An easy line of spin is being peddled on the antecedents and consequences of the Government’s FOFA amendments. But any examination of financial services history shows the spin-led claims are not matched by the facts.
Not for the first time this year I have read a columnist for a major metropolitan daily newspaper asserting that the Future of Financial Advice (FOFA) changes were implemented by the Government as a result of the collapse of Storm Financial, Opes Prime and Westpoint.
In fact, FOFA mostly grew out of the collapse of Storm Financial because the other two instances cited by the columnist, while topical, represent a repetition of the “spin” which holds that financial advisers must be involved in virtually every financial services mis-step.
So let us be completely clear, and perhaps the columnists might like to add this to their archive: Opes Prime involved the trading activities of a stockbroking company, and the court proceedings which followed its demise made it very clear that financial planners were not front and centre.
The earliest action on the Westpoint collapse dated back to 2004, many years before the Storm fiasco and the FOFA legislation.
It was a mezzanine finance product and did, indeed, involve financial planners giving advice on the basis of inappropriately high commissions, but it needs to be seen in the context of the industry itself then acting on its own initiative to move to a fee for service environment well before the parliamentarians even dreamed of FOFA.
Those columnists, if they had done their homework, might have mentioned that a number of accountants were equally guilty of exposure to the Westpoint collapse, and were – more often than planners – integral to losses incurred by collapsed agricultural managed investment schemes as they sought to scout out tax deductions for their clients.
If these columnists had been seriously thinking about financial planners and failures in the context of a major collapse, then they might equally have discussed Trio Astarra, but mostly they have chosen not to do so. In any case, there is abundant evidence that the financial planners tied up in the Trio Astarra collapse were just as misled by the underlying illegality of the operation as were their clients.
What also needs to be clearly stated in the context of all the material being written by commentators is that there is very little in the FOFA legislation – not even client best interests – which would prevent a reoccurrence of the collapse of Storm Financial.
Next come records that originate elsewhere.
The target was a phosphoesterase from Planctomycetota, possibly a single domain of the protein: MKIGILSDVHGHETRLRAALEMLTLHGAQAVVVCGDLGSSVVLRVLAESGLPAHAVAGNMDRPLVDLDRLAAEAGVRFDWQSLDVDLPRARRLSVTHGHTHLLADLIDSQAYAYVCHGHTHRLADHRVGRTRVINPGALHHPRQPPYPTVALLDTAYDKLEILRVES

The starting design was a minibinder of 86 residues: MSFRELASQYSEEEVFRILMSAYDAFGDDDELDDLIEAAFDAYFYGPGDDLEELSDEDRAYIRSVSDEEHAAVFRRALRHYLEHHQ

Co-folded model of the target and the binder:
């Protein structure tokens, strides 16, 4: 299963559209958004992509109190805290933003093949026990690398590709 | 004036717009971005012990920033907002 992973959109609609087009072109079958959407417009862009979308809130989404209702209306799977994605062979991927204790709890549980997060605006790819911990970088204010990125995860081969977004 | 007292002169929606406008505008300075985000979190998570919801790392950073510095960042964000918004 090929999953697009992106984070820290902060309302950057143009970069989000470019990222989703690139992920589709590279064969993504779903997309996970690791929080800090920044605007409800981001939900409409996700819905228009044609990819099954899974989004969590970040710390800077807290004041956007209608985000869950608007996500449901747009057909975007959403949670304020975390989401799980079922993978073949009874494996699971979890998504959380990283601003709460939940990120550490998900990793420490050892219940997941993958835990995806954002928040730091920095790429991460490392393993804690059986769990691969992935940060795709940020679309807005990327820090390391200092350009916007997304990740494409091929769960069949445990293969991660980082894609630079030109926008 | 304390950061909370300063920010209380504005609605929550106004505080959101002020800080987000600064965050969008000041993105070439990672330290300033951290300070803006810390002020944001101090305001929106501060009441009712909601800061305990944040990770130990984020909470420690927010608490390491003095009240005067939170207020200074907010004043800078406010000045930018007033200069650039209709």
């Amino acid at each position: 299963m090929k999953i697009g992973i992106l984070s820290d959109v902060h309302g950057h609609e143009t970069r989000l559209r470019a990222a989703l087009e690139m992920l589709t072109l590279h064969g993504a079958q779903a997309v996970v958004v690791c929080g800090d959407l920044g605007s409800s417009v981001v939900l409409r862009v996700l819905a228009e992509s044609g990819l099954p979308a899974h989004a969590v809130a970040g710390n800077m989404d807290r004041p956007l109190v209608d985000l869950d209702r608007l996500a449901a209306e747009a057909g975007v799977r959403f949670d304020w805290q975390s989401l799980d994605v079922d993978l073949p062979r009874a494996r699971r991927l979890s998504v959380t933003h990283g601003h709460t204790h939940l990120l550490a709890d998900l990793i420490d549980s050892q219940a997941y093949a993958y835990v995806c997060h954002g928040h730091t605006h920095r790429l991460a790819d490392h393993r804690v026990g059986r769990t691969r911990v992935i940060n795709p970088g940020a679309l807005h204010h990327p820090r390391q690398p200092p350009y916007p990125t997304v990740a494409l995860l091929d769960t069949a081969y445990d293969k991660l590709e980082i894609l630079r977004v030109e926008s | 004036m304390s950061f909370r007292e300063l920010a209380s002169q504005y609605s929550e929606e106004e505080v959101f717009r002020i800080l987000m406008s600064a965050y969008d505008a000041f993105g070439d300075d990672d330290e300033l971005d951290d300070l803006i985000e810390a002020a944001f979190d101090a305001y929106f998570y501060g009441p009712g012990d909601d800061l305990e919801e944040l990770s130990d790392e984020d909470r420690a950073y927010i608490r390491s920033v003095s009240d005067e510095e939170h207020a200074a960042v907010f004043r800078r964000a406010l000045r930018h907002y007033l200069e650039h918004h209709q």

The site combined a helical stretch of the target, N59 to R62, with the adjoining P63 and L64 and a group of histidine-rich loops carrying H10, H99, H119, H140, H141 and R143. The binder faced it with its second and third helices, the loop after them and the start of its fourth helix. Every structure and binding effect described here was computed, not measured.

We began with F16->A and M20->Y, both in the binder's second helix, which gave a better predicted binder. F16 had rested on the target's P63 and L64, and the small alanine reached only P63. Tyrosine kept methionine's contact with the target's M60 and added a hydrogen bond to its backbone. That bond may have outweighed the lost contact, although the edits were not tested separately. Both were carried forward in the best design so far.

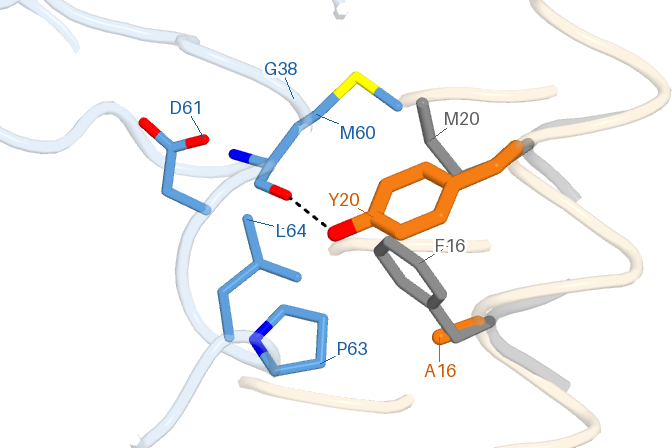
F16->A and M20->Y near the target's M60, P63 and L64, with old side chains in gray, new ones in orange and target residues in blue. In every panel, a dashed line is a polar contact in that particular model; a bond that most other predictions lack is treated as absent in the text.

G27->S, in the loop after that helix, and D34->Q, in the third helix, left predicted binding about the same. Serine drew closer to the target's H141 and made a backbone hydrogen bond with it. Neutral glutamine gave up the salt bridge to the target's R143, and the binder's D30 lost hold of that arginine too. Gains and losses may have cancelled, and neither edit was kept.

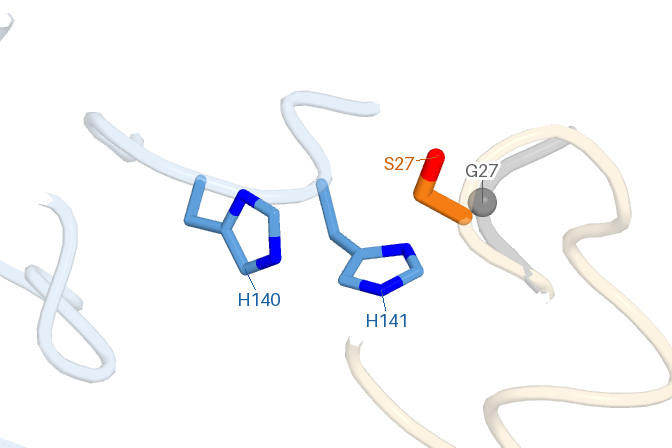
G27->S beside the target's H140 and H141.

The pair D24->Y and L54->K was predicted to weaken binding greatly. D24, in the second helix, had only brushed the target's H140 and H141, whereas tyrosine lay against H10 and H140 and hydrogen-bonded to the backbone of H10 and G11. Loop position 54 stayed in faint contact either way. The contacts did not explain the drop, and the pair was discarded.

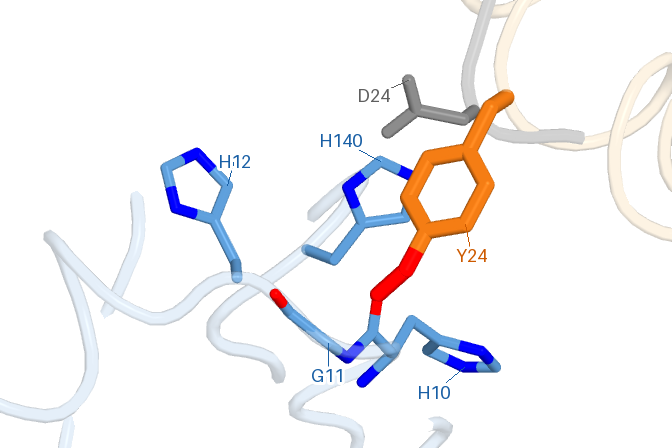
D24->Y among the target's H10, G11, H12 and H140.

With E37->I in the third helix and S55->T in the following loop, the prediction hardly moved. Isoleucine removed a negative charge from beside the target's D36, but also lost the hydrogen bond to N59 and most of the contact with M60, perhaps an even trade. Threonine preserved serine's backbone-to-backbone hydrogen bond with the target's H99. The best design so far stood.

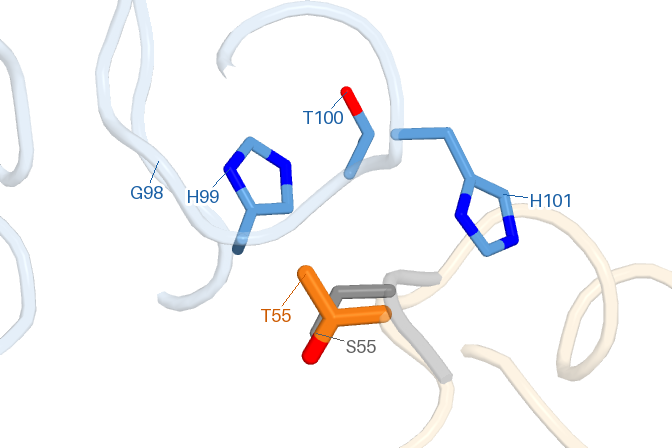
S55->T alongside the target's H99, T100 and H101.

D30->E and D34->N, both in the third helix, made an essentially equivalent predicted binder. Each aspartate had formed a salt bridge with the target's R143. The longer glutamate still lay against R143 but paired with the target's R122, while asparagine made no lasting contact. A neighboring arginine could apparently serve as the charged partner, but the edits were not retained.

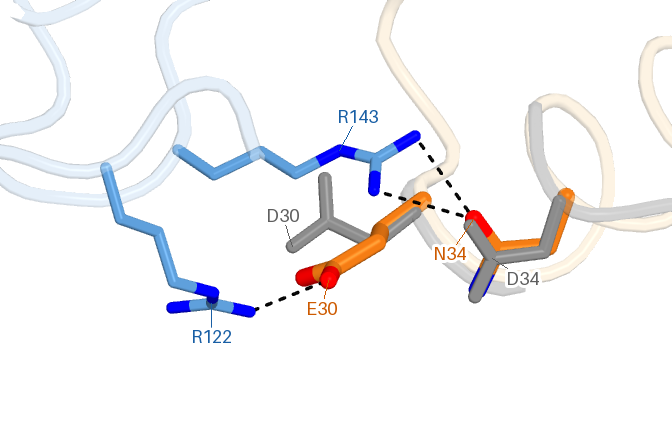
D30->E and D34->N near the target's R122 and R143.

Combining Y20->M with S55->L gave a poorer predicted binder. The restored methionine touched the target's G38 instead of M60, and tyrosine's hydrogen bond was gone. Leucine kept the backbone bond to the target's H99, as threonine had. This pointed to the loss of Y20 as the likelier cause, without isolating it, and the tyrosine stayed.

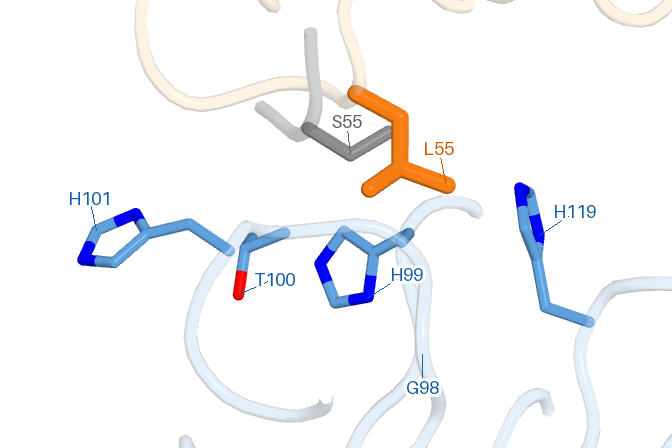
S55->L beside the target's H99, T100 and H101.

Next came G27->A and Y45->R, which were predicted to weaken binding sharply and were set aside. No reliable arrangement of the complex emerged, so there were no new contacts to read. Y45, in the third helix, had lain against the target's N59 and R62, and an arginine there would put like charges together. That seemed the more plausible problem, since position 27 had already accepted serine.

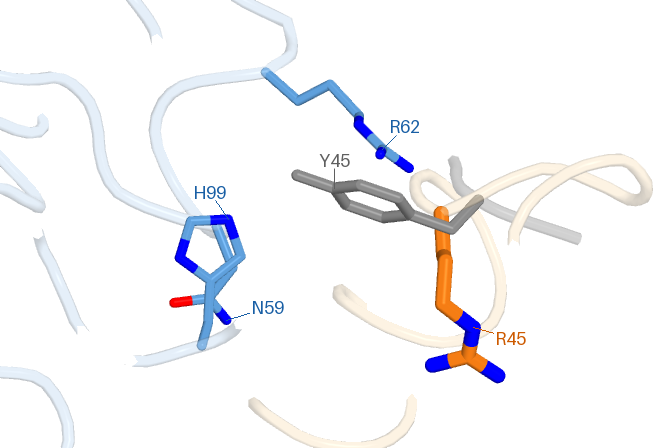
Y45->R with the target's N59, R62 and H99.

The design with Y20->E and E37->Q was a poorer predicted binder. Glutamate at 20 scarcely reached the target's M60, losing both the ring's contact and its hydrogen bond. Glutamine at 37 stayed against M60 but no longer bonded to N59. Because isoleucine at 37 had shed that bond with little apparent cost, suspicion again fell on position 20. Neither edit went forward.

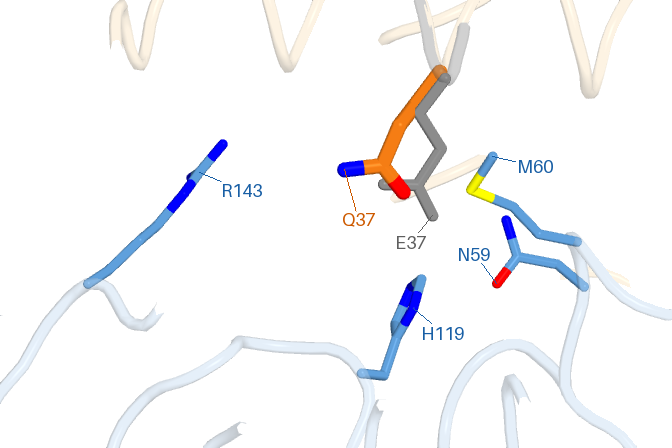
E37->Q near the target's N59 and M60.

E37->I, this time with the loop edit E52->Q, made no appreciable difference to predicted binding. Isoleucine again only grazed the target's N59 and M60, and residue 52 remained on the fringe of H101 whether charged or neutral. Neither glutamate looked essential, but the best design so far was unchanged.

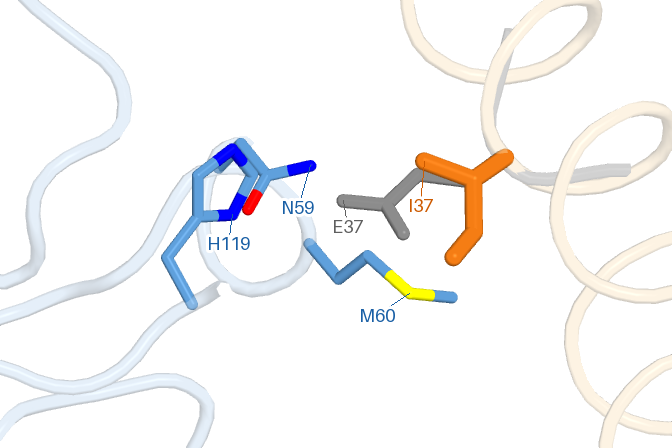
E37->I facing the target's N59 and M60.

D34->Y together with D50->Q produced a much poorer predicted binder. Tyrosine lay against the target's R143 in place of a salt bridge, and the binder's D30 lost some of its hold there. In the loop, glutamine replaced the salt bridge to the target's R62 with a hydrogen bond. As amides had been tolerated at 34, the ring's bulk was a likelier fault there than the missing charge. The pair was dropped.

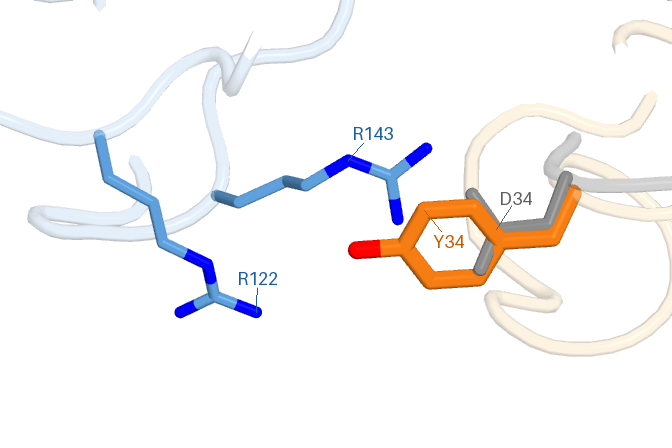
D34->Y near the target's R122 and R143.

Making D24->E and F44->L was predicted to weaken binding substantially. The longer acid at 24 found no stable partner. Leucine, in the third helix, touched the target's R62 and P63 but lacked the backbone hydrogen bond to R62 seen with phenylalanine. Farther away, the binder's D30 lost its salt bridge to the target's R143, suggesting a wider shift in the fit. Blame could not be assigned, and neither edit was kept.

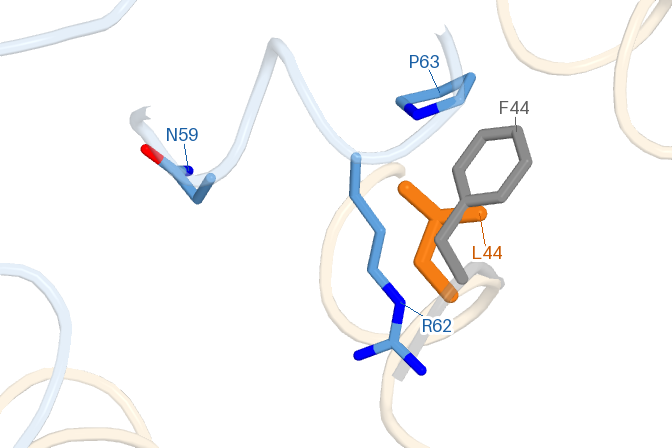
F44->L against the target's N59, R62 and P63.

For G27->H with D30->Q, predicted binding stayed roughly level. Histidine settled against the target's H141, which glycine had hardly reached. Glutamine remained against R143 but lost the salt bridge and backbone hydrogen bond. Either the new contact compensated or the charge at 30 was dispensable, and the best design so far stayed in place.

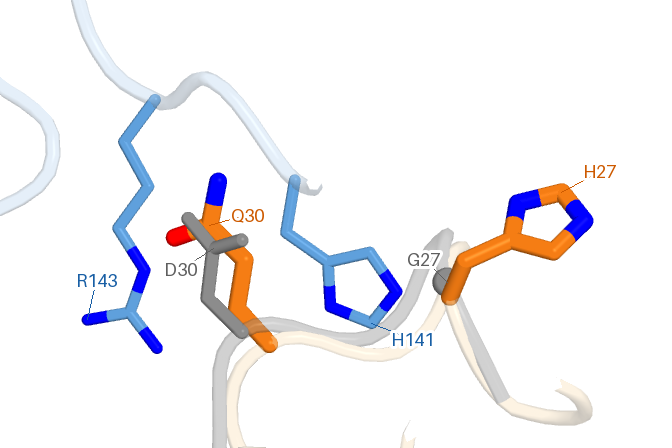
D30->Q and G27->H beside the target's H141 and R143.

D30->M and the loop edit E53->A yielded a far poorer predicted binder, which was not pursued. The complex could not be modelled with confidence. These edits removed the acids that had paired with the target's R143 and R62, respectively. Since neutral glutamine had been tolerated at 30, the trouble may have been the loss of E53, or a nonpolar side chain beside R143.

As has been stated in Money Management many times, Storm Financial was not guilty of a regulatory breach and its planners were not guilty of receiving obscene commissions.
The collapse of Storm Financial was the result of providing advice around an inappropriate leverage-focused strategy on the cusp of what turned out to be the global financial crisis.
Was it wrong to expose Townsville retirees to a strategy which entailed double and triple leverage?
Absolutely. Did it look wrong or contrary to those clients’ best interests at the height of the pre-GFC boom?
Probably not. Further, there were many elements of the Storm Financial collapse, including failures within some of the major banks, which involved more than advice or leverage.
Given all of this, it is far too simplistic for commentators to retail the notion that the Government’s amendments to the FOFA legislation and regulations will open the door to a reoccurrence of Storm or Westpoint.
In many respects, the door was never closed.